(What you should do) The lines to return are those below that contain the word "MqsA".

Stored records
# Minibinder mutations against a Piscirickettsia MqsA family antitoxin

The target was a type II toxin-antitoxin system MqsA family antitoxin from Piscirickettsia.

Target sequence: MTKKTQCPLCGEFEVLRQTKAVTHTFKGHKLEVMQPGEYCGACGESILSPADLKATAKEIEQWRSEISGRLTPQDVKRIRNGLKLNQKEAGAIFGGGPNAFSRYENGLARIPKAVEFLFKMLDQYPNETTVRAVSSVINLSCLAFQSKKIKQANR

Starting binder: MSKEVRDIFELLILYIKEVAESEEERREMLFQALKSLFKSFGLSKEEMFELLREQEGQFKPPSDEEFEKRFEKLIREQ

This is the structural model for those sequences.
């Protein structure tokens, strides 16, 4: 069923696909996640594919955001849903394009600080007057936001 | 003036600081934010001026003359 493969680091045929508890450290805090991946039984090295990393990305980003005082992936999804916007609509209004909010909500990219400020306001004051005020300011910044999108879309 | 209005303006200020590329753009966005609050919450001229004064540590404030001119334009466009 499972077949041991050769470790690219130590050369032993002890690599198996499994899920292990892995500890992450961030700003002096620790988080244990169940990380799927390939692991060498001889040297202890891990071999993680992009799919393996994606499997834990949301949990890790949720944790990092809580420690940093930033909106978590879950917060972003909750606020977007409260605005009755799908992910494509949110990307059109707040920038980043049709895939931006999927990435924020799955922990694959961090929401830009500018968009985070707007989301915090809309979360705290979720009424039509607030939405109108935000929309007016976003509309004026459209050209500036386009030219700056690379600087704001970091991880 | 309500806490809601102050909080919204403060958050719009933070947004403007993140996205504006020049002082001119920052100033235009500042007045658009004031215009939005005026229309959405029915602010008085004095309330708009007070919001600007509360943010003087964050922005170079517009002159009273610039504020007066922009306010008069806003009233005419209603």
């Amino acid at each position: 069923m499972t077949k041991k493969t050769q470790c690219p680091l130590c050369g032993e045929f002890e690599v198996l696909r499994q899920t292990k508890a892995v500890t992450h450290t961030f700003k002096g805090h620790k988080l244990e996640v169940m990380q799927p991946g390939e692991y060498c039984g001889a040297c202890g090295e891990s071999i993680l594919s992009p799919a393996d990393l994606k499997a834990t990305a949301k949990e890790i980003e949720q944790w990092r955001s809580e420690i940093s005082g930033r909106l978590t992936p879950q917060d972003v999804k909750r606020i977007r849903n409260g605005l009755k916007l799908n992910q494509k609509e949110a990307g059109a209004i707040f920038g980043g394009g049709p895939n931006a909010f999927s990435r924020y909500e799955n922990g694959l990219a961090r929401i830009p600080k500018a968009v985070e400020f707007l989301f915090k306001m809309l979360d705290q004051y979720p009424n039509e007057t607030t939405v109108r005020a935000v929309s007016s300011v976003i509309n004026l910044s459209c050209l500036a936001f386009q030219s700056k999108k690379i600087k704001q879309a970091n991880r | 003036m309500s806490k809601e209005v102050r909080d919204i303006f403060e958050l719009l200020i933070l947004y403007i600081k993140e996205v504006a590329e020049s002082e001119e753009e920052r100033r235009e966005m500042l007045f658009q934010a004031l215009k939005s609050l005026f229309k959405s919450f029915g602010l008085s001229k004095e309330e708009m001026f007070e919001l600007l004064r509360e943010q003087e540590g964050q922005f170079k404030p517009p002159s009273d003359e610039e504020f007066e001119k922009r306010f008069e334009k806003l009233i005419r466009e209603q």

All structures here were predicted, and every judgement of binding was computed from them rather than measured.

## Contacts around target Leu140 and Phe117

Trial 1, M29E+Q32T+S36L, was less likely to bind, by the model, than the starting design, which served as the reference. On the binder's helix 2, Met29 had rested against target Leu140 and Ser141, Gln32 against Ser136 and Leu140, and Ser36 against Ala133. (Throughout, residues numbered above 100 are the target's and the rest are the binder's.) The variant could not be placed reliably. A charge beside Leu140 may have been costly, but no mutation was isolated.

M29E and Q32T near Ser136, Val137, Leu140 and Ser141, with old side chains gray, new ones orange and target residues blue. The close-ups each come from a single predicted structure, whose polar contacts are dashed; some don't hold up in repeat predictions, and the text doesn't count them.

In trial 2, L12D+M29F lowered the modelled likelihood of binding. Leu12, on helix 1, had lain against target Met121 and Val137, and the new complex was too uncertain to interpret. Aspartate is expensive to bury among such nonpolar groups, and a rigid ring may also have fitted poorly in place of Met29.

(Reply)
# Minibinder mutations against a Piscirickettsia MqsA family antitoxin
The target was a type II toxin-antitoxin system MqsA family antitoxin from Piscirickettsia.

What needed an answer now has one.